The trial court gave to the jury an instruction based upon the right of the accused to defend his wife from death or serious bodily harm at the hands of Turpin, about which no complaint is made. He also gave an instruction on the theory of the defense of habitation which the Attorney General maintains was not authorized. The instructions submitted to the jury first predicate that, if they should believe from the evidence that the defendant was in good faith occupying the premises as a home, and then that Turpin entered it armed with an ax, and the defendant believed, and had reasonable grounds to believe, that the deceased entered with the intention of forcibly injuring by personal violence the defendant or any member of his family, he had the right to defend his home and to use such force as he believed, and had reasonable grounds to believe, was necessary for its protection, and, if he shot Turpin, using only such force as that indicated, the jury should find him not guilty.

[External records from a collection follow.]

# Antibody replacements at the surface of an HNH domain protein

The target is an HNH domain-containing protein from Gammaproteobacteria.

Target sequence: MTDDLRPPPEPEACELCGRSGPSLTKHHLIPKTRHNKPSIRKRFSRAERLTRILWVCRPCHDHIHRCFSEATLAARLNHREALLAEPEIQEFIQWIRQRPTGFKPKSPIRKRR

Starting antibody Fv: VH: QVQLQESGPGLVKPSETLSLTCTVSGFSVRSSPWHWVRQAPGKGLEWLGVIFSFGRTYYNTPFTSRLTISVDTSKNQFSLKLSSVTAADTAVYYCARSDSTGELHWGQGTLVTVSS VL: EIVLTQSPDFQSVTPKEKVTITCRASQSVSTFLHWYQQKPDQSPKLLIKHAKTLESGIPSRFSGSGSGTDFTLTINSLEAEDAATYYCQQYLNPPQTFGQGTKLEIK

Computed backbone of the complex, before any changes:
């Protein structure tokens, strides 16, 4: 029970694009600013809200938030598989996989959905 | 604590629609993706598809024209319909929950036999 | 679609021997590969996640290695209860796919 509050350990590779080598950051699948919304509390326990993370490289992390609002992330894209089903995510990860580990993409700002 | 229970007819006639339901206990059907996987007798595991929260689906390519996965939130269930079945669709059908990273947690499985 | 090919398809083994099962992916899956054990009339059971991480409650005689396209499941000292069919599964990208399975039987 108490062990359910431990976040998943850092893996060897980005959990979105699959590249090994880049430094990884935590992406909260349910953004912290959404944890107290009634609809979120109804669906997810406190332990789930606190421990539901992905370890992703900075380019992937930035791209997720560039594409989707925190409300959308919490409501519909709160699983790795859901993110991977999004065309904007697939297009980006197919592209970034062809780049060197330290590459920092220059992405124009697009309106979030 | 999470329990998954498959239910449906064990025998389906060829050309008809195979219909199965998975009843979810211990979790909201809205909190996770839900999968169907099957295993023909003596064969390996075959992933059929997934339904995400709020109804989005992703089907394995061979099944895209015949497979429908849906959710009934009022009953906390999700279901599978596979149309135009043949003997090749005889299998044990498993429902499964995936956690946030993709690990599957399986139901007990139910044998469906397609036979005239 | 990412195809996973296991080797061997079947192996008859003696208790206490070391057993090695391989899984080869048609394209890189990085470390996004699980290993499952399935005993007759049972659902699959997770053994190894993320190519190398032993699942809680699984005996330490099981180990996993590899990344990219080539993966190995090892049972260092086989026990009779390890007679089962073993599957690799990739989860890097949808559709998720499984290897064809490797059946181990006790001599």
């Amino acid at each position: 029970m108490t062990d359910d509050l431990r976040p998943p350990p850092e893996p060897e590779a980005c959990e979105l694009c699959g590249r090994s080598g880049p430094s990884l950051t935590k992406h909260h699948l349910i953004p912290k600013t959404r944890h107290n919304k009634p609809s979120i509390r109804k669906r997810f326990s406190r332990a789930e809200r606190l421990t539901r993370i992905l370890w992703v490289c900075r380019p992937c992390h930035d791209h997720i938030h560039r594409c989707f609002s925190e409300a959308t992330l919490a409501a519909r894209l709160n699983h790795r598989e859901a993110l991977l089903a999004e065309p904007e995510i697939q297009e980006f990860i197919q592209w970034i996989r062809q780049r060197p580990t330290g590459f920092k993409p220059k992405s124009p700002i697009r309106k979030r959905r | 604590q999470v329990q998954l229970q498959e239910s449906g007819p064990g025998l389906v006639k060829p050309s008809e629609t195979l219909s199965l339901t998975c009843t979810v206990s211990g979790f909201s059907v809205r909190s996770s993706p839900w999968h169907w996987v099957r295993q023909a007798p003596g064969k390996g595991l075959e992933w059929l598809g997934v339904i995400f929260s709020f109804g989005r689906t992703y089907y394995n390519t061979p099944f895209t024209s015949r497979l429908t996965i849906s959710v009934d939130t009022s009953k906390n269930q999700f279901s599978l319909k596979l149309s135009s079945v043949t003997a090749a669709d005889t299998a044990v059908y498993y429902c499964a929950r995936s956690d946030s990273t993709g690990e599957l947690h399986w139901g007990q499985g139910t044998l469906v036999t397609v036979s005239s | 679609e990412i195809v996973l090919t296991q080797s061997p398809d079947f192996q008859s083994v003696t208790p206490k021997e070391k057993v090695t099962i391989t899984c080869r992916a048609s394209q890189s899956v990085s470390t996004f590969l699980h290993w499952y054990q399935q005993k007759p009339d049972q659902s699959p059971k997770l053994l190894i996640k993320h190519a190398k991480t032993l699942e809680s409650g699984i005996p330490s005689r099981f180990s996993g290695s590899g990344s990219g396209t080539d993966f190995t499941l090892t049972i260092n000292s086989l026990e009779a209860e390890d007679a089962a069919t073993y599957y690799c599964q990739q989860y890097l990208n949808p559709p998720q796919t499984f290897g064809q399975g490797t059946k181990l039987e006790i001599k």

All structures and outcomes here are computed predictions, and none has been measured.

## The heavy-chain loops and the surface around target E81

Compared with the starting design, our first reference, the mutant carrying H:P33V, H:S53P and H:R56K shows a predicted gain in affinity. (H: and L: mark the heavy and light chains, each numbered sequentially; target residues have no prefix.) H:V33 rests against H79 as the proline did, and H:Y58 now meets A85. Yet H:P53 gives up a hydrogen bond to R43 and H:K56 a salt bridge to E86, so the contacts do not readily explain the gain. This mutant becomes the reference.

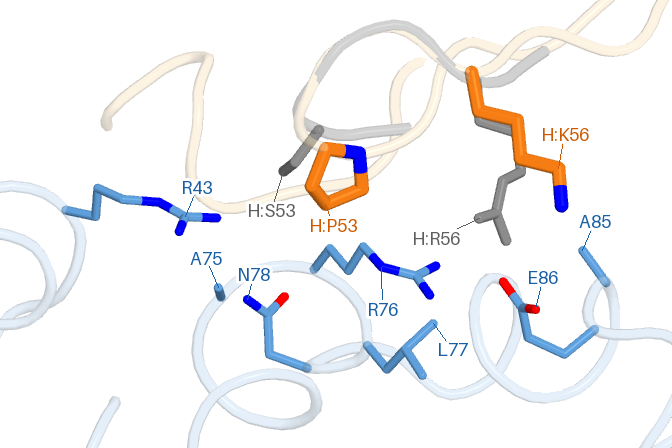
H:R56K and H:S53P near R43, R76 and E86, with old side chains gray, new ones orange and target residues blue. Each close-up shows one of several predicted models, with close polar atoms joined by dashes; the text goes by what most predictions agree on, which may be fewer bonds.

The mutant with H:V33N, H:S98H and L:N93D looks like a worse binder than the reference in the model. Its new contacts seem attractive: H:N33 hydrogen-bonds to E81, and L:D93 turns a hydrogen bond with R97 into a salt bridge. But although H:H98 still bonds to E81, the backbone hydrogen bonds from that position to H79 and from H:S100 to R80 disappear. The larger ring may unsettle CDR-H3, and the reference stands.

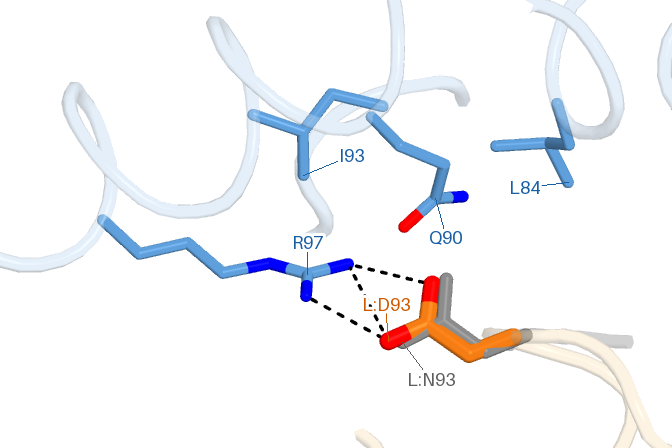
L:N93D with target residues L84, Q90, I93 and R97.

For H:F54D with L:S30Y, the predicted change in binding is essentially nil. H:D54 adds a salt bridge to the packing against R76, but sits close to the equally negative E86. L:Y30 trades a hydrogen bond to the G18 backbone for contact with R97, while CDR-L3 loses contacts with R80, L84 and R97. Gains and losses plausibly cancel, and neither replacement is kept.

We are of the opinion that the evidence did not sustain such an instruction. The immediate provocation for Turpin's assault upon the defendant's wife appears to *Page 389 have been the incipient quarrel between the two women, and, though it may have been engendered by Turpin's opposition to Girkey moving into the house at the time, the defendant's only claim of justification, as stated, was the necessary defense of the person of his wife. It is sometimes difficult to draw the line between what facts warrant or require an instruction on the defense of habitation and what do not. This case, it seems to us, falls within that class where it appeared that the evil design of the assailant was against an individual personally, and not upon the home as a house of refuge, where no violence was intended to any one in the home, and there was no felonious design upon the security of the residence or its contents. Illustrative cases which may be noted are: Winchester v. Commonwealth, 210 Ky. 685, 276 S.W. 575; Slavin v. Commonwealth, 229 Ky. 534, 17 S.W.2d 432 (Where the defendant claimed only that he shot in defense of his wife and himself); White v. Commonwealth, 225 Ky. 596, 9 S.W.2d 720; Howard v. Commonwealth, 227 Ky. 142, 12 S.W.2d 324; Farmer v. Commonwealth, 234 Ky. 673, 28 S.W.2d 978, 979; Smith v. Commonwealth, 236 Ky. 736, 33 S.W.2d 688.
Accordingly, the law of the case is certified.